(Beginning of RECORDS SUPPLIED)
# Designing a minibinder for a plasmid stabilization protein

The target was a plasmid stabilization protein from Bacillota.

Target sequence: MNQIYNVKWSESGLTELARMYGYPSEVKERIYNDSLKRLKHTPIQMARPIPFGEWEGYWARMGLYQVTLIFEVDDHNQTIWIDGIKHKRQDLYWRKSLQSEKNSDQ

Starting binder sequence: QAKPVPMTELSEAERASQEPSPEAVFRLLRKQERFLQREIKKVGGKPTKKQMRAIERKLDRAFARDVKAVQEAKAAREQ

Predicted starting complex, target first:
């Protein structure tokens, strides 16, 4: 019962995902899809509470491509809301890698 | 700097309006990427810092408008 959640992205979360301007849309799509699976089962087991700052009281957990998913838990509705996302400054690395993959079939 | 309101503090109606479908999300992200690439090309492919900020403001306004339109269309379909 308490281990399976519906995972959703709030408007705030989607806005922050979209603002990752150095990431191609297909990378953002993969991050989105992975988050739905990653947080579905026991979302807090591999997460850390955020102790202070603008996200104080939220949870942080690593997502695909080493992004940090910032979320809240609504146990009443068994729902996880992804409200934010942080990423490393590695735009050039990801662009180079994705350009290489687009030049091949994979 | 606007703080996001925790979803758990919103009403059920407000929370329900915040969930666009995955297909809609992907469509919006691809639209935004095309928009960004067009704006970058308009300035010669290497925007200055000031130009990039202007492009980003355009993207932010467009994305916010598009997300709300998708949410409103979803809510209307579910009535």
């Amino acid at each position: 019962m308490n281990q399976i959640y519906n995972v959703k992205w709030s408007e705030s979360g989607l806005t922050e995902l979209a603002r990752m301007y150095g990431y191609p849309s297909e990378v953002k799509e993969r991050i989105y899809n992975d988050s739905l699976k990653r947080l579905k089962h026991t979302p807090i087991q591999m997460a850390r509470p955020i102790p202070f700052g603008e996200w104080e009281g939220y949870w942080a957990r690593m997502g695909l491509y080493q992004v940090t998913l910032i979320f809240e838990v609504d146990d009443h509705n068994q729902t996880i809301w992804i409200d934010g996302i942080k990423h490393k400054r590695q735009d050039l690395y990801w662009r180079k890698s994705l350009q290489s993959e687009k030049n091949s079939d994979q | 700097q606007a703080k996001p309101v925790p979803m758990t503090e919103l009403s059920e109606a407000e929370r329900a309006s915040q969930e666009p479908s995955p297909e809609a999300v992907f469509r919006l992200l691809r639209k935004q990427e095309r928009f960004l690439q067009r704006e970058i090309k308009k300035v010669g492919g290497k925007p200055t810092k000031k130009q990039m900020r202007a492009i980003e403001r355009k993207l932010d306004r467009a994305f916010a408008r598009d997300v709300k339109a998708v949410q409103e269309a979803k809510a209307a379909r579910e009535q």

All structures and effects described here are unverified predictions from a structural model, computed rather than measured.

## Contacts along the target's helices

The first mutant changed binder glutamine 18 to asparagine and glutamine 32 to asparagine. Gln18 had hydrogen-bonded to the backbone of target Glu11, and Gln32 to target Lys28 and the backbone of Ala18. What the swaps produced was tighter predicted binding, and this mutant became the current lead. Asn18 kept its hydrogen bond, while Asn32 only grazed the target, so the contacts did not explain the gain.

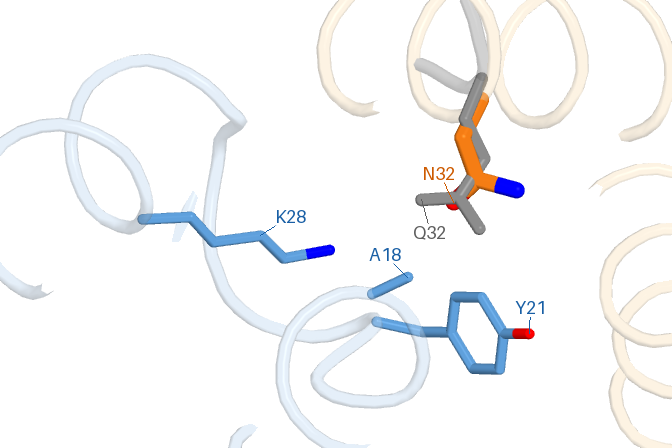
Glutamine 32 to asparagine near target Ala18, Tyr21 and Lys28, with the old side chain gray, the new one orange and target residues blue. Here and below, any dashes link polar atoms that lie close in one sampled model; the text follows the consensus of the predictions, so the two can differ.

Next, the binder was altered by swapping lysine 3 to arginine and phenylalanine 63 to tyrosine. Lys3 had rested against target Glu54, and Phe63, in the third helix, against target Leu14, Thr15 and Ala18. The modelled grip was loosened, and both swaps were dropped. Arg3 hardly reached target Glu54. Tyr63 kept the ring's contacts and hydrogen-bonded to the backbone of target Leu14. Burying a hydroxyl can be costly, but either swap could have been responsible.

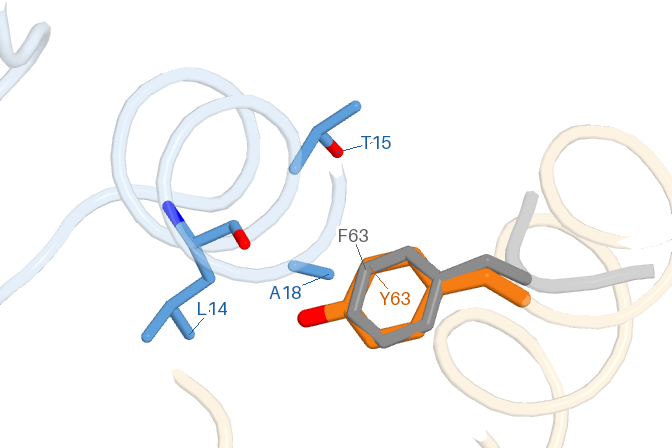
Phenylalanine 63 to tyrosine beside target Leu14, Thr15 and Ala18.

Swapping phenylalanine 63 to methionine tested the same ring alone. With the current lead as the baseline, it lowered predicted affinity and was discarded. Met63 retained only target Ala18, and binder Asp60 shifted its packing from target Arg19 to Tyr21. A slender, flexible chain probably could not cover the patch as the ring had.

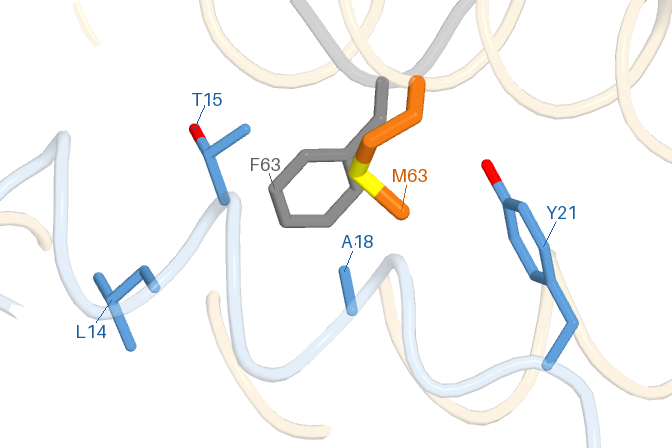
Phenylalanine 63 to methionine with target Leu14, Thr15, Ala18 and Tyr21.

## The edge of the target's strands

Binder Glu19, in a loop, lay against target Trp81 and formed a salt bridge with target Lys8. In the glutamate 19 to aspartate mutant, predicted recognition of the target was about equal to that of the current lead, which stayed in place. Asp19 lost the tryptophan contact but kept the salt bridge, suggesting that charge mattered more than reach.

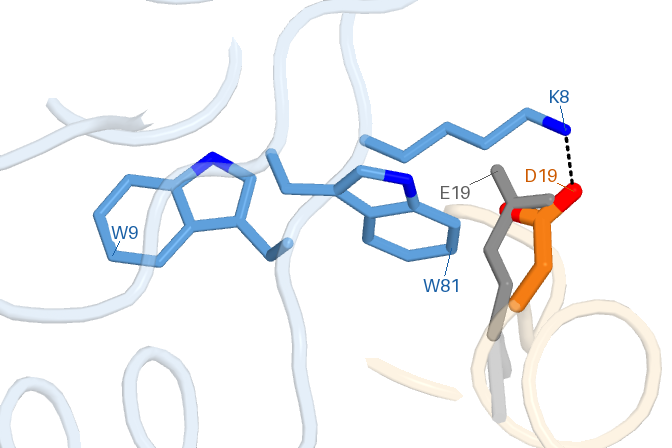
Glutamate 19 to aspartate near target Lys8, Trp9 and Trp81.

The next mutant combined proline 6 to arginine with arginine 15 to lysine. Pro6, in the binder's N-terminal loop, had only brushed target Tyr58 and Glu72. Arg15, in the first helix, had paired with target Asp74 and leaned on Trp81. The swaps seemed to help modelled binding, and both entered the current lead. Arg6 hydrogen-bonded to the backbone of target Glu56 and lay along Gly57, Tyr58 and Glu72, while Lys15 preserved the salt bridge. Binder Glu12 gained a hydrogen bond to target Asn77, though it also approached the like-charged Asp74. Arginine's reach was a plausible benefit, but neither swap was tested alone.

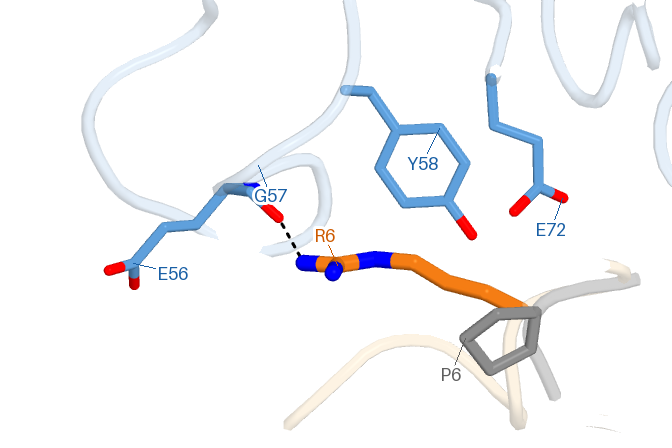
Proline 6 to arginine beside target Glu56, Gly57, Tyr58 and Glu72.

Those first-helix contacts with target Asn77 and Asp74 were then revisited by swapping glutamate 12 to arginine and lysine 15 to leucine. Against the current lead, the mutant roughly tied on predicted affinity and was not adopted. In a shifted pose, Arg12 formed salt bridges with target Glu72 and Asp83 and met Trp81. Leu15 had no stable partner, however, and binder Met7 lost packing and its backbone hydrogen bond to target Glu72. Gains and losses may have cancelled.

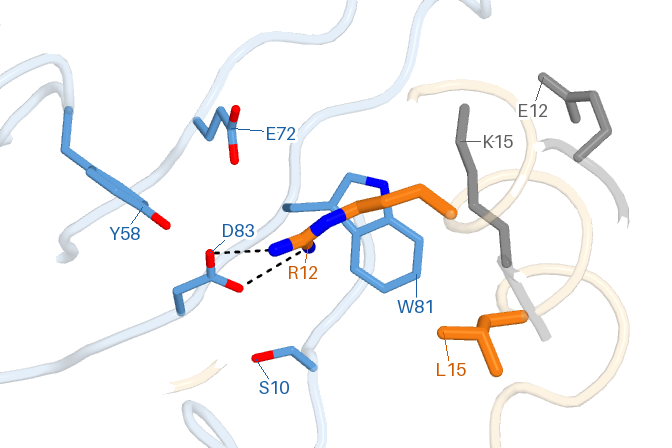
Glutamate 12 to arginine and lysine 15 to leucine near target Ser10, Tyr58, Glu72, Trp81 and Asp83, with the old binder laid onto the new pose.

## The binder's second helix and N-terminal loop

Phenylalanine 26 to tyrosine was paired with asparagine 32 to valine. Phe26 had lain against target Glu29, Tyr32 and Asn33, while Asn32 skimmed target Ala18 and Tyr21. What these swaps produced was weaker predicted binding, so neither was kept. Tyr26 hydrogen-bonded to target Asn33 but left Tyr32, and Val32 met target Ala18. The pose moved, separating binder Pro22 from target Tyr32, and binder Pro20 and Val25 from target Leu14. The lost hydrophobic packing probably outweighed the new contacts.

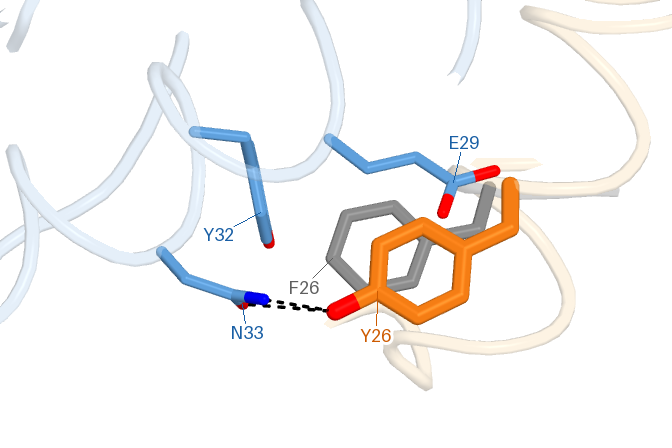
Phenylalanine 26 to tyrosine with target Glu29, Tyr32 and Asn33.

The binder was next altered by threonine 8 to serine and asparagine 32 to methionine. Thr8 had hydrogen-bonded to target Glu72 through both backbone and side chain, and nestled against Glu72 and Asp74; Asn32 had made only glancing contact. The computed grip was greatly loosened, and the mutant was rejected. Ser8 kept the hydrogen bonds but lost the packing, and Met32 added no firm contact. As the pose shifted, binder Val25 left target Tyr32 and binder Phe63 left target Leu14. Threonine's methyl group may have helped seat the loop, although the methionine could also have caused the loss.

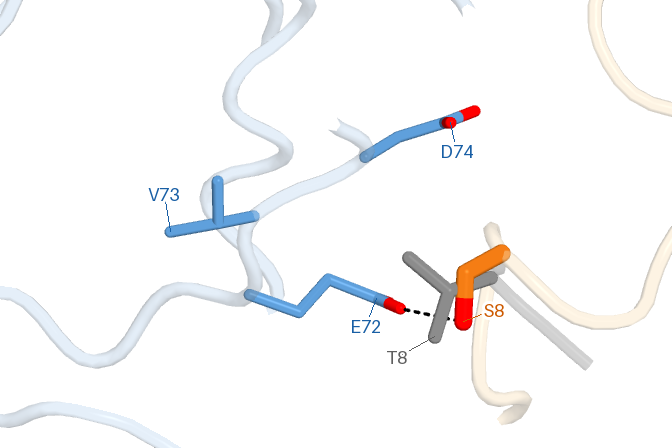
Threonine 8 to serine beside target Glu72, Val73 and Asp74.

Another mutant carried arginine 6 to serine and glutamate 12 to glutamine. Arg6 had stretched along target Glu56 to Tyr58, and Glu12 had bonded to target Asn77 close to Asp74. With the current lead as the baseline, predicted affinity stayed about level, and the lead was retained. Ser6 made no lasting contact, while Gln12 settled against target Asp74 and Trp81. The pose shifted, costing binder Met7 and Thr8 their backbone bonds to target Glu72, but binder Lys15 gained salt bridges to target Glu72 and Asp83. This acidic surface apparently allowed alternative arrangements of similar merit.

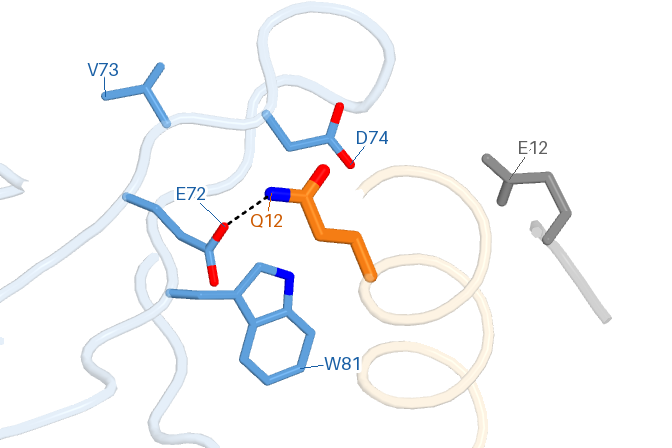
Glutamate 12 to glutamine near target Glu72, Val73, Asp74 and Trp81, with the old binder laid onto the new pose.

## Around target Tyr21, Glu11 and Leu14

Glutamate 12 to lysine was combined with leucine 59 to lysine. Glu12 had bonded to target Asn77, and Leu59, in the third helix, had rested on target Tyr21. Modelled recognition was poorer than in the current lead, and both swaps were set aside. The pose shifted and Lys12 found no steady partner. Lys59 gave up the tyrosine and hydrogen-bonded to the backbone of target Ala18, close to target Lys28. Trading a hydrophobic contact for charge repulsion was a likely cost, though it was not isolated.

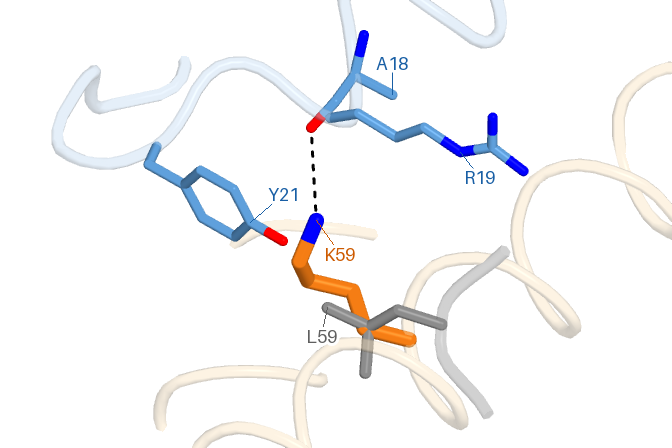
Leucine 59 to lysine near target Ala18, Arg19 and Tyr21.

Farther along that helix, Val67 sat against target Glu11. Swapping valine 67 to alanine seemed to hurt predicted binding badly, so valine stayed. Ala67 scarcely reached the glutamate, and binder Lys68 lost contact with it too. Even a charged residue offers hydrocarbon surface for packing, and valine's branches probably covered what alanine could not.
(End of RECORDS SUPPLIED)
ASSIGNMENT → Would you copy out, exactly and with no pictures, only the lines above from the one that contains "## The edge of the target's strands" through the one that contains "Glutamate 19 to aspartate near"?

YOUR RESPONSE →
## The edge of the target's strands

Binder Glu19, in a loop, lay against target Trp81 and formed a salt bridge with target Lys8. In the glutamate 19 to aspartate mutant, predicted recognition of the target was about equal to that of the current lead, which stayed in place. Asp19 lost the tryptophan contact but kept the salt bridge, suggesting that charge mattered more than reach.

Glutamate 19 to aspartate near target Lys8, Trp9 and Trp81.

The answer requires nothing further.